Gets recognized by Architectural Digest

SANTEE, Calif. - Las Colinas Detention Center is getting accolades for their progressive design in Architectural Digest Magazine.

The women's Santee facility opened in August of 2014. It has no bars, barbed wire. There's lots of palm trees, flowers and grass, all taken care of by the inmates. 

Here, they say, is opportunity to change your life.

"I was a month and a half pregnant when I got arrested, so I spent my whole pregnancy in jail, I gave birth in jail, she's with my parents, she's almost four years old," Kanya Arredondo said of her daughter Danya.

She was locked up for a 5 year sentence for transporting illegal drugs.

"I missed everything, her first words, her first walking...I get 2-3 visits per week with her on the video screen," at Las Carolinas Kanya says they have a "Facetime machine".

She said the atmosphere at the new facility allowed her to have a connection with her daughter, and the deputies who encouraged her to change.

She's been taking classes, learned English and is on the Dean's List. She has a job ready when she gets out in 34 days.

"I don't ever want to come back to this place, even though, it's jail, and a lot of positive things came out of here, I still don't want to come back, at least as an inmate," she said she volunteered to start a Spanish book club to help other inmates follow her path to rehabilitation.
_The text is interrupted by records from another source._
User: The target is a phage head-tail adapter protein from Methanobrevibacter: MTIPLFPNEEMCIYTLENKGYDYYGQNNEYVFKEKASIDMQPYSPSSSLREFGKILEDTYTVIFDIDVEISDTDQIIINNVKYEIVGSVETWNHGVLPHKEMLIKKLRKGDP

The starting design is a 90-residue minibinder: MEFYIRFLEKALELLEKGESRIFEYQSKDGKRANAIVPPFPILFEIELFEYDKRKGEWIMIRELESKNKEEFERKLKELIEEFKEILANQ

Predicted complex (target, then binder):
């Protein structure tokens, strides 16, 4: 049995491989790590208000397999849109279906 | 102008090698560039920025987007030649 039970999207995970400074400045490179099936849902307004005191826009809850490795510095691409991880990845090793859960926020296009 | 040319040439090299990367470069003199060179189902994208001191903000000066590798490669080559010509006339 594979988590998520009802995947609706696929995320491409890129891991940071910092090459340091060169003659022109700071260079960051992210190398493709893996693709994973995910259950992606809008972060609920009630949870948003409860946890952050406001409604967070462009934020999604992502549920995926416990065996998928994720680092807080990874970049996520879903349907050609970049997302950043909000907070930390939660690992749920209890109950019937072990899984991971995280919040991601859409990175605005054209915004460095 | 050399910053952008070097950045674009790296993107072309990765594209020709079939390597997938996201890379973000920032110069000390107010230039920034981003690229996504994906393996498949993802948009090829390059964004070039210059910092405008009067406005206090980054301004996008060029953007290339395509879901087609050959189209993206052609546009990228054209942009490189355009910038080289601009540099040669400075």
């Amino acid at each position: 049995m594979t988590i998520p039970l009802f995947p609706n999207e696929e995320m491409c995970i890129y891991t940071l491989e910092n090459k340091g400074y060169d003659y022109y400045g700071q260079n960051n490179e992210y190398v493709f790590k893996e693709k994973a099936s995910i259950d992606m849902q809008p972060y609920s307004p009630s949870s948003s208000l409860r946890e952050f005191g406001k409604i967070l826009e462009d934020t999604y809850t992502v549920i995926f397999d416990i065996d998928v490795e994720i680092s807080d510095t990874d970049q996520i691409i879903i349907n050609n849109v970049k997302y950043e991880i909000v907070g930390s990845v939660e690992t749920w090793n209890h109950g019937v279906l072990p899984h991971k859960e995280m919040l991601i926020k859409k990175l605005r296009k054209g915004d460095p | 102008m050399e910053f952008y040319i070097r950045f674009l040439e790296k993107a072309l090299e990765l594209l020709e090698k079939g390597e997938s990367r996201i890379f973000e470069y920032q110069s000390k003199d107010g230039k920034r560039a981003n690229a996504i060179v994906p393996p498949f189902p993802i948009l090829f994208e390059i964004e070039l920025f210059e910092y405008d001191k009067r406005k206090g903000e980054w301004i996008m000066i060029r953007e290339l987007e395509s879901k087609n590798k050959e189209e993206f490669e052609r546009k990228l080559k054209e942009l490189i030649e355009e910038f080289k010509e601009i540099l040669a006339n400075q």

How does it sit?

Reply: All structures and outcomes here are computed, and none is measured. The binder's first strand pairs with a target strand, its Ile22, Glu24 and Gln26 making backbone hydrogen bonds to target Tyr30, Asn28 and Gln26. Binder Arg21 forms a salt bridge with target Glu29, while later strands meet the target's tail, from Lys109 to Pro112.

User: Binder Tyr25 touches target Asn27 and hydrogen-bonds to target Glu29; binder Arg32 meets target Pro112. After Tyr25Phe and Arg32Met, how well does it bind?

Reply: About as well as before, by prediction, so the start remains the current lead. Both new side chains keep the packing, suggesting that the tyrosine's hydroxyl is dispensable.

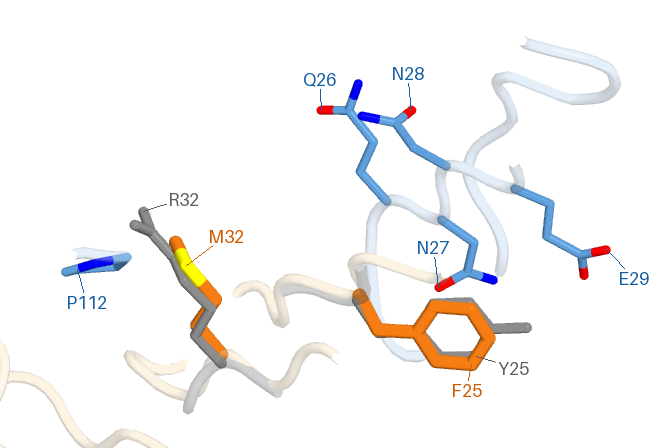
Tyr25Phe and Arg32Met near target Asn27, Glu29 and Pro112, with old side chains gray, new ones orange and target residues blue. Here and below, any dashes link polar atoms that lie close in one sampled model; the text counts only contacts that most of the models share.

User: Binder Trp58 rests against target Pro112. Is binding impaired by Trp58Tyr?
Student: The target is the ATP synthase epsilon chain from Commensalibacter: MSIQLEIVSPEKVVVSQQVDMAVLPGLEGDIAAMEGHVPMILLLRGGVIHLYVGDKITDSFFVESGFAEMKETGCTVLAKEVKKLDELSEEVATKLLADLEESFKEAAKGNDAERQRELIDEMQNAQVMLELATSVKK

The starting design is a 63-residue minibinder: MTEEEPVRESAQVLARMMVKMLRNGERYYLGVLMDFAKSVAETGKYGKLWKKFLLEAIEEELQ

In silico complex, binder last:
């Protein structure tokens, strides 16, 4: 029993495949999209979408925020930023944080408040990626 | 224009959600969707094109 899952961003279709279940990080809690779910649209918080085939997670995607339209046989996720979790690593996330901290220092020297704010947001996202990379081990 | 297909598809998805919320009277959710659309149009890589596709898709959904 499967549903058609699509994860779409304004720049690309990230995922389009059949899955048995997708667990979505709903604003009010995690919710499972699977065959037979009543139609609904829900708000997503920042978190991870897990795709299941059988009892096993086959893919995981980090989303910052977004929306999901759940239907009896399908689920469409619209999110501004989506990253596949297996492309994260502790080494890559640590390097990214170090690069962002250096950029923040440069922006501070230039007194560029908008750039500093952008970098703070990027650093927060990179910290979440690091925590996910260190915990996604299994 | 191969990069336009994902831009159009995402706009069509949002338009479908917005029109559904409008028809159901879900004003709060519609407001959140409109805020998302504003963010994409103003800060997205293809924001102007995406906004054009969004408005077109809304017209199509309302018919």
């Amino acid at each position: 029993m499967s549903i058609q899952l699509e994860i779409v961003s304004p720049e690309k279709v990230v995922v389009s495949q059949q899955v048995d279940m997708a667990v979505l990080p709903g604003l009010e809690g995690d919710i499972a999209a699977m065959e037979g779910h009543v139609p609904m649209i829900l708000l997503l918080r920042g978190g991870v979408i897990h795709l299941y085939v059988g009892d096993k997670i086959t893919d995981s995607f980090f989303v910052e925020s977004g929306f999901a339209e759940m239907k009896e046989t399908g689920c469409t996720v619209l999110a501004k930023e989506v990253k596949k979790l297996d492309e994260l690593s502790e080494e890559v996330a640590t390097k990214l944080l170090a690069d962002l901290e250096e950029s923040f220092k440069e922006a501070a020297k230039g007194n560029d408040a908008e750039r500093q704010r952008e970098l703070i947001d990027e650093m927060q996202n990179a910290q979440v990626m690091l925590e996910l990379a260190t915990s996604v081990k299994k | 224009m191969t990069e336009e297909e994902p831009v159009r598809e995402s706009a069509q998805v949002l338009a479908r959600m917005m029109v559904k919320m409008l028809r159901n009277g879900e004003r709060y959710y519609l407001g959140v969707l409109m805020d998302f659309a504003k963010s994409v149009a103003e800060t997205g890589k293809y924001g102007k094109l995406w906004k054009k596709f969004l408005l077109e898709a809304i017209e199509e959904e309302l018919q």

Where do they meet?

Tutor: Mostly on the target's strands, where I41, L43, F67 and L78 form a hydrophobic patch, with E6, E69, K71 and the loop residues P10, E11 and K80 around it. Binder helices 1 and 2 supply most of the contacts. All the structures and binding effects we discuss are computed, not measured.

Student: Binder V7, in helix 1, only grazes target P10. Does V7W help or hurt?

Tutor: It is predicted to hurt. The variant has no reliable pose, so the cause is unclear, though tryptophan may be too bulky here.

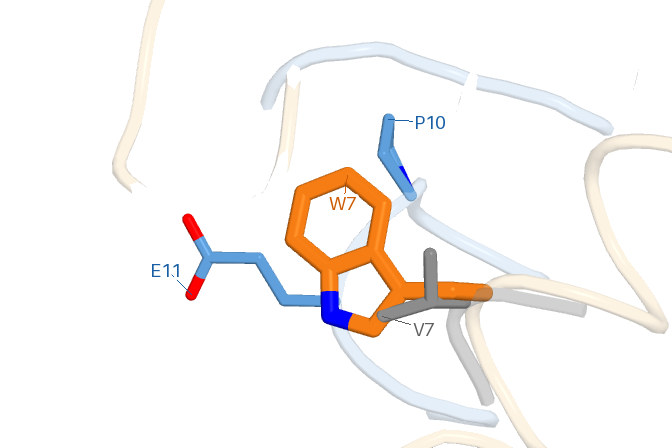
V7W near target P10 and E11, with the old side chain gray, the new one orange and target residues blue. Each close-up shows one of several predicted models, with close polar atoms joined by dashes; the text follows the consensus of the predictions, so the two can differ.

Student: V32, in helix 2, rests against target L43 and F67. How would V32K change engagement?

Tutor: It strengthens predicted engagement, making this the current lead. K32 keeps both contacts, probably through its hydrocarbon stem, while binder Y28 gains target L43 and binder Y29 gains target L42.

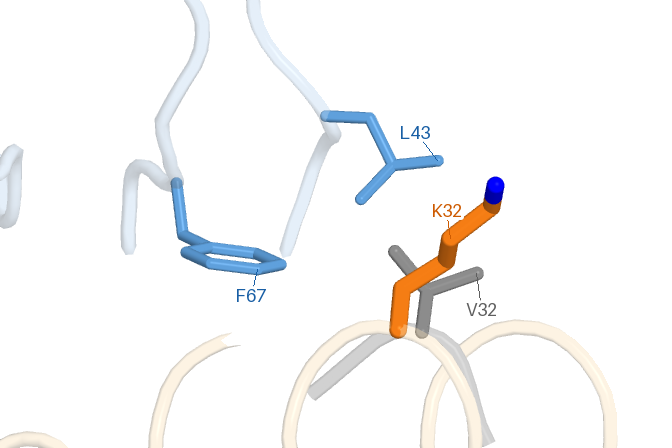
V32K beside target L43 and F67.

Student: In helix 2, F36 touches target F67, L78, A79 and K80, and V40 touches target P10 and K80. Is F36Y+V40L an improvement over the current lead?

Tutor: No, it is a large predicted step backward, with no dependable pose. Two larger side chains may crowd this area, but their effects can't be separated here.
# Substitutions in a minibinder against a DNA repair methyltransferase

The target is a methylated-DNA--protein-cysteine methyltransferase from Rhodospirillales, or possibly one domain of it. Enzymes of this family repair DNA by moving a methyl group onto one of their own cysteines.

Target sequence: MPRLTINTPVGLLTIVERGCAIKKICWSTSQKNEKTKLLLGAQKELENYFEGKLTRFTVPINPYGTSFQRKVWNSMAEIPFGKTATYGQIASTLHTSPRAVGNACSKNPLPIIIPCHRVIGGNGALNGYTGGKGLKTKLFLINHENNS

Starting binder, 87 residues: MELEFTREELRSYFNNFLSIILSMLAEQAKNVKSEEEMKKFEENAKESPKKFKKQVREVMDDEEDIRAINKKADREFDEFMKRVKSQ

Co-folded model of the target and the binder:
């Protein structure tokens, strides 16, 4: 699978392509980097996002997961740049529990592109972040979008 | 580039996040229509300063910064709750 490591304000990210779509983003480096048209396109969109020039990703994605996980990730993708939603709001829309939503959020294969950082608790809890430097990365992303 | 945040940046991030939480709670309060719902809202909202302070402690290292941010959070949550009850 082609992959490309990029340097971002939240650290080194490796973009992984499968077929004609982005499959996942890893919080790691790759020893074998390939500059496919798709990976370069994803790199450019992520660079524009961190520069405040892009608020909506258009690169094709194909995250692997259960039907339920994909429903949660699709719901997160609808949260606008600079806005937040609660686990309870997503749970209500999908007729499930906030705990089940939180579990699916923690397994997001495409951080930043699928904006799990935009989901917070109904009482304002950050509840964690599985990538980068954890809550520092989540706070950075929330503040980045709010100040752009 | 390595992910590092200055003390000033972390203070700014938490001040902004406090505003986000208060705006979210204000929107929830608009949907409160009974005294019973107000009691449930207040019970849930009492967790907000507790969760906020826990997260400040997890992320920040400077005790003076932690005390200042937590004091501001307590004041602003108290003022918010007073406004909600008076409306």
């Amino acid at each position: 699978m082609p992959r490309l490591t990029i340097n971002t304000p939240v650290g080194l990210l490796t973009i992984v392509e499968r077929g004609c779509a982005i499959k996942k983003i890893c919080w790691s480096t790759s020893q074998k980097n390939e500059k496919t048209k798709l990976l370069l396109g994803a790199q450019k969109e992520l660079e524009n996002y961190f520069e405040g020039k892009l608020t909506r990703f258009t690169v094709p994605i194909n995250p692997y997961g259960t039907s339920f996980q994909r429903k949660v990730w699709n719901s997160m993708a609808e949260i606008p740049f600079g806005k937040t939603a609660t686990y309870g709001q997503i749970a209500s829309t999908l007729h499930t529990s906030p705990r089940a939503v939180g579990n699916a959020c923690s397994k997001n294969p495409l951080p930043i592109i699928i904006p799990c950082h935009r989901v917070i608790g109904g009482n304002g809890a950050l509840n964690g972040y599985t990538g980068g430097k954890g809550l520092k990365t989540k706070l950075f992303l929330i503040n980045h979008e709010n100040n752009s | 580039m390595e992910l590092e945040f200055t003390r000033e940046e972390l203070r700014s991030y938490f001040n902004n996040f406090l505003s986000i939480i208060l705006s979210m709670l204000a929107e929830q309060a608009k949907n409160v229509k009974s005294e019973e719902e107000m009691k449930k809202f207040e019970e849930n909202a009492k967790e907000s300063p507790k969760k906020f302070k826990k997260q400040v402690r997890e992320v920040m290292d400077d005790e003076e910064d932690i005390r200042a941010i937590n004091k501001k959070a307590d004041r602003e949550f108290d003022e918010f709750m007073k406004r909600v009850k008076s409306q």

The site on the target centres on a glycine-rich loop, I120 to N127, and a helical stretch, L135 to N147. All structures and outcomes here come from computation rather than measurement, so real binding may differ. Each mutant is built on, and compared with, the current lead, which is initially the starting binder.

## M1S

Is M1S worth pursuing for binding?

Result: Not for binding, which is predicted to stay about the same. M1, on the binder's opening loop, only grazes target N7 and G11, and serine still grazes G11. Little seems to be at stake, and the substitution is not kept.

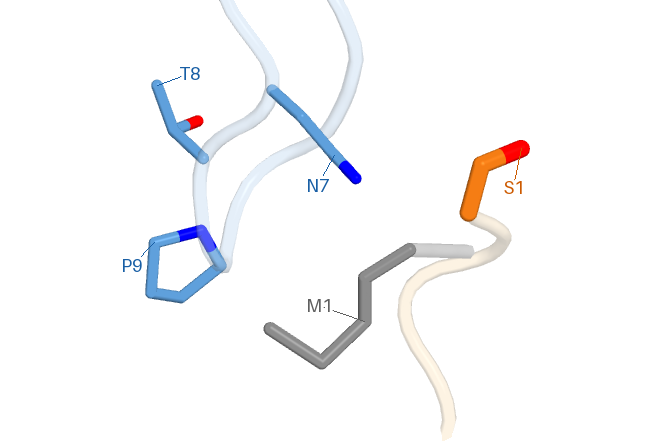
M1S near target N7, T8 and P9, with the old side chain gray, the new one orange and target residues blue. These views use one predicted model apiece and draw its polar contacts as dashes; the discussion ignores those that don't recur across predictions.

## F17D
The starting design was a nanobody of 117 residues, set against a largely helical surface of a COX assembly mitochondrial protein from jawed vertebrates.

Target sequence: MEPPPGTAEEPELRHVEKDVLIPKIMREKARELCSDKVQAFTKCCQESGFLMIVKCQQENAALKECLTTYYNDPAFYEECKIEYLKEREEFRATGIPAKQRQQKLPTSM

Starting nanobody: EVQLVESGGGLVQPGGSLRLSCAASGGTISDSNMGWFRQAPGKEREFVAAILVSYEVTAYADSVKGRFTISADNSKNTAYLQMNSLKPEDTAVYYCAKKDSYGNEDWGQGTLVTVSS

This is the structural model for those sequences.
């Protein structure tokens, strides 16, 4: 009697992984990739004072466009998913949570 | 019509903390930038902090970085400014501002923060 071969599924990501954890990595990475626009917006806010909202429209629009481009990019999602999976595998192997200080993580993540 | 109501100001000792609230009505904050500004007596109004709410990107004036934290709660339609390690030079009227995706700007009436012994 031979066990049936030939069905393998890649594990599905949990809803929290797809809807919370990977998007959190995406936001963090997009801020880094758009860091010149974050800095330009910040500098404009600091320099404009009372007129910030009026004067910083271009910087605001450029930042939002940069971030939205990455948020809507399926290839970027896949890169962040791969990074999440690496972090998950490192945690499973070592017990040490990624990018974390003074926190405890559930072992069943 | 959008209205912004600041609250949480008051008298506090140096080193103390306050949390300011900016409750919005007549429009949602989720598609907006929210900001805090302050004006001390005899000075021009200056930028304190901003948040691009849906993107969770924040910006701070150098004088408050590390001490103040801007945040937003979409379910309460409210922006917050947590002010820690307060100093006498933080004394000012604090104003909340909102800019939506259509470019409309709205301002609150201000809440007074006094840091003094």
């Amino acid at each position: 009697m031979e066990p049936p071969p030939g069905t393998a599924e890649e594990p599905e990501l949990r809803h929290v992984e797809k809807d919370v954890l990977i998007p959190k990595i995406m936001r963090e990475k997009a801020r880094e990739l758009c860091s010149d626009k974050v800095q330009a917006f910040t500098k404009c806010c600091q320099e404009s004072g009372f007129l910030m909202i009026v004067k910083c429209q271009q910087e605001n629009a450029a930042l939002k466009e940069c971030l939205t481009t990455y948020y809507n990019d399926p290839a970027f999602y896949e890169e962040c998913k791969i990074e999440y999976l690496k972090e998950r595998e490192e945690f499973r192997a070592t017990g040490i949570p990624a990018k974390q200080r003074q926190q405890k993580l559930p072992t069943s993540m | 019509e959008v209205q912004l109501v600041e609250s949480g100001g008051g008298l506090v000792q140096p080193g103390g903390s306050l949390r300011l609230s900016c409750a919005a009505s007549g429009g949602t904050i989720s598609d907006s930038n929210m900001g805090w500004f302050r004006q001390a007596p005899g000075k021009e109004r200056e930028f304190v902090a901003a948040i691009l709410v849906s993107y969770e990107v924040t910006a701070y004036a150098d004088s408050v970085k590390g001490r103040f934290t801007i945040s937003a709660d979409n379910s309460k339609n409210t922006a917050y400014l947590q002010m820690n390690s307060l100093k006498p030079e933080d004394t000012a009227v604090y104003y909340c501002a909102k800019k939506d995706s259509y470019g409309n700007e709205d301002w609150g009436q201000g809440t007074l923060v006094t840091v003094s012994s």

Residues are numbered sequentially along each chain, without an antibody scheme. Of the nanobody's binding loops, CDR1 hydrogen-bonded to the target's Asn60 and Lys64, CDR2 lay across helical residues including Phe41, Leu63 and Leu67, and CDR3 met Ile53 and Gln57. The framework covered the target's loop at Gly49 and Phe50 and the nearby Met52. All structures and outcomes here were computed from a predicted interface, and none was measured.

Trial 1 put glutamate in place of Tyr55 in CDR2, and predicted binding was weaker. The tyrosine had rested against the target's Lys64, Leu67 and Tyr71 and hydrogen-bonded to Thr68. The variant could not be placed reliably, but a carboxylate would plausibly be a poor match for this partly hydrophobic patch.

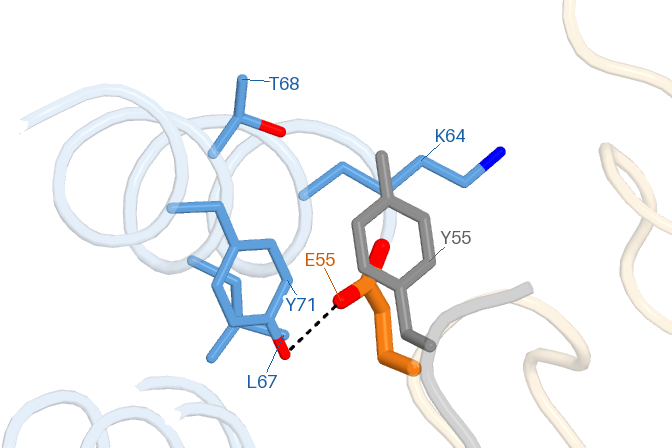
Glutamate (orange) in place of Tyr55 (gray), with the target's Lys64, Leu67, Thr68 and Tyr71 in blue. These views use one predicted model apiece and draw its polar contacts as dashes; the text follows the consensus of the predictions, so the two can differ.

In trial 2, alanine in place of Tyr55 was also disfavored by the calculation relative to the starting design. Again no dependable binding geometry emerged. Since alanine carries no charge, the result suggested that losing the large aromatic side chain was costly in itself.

Another inmate, Holly Combs, transitioned from the old facility to the new one as well.

"It's like a fight or flight situation... It's amazing how the trauma you just got used to it," Holly said referring to fights and drugs overtaking the cells.

She said it all started when she lost her brother during a robbery. She felt responsible and turned to drugs, landing her behind bars. 

"My behavior started changing, i started taking every class, I take college courses here I'm on the dean's list and have a 4.0," she said.

Her life changed when she came to Las Colinas' new facility.

"It just took someone to believe in me you know?" Holly said. She's out in about 50 days and has a job ready on the outside.

"There's a lot of programs here, if you want it you can have them... I could cry, I owe a lot to this place I really do.. I didn't think I could change and the whole way I think is different now." She said.

According to the Sheriff's Department, inmate on inmate violence has been reduced by 56% since the new location opened.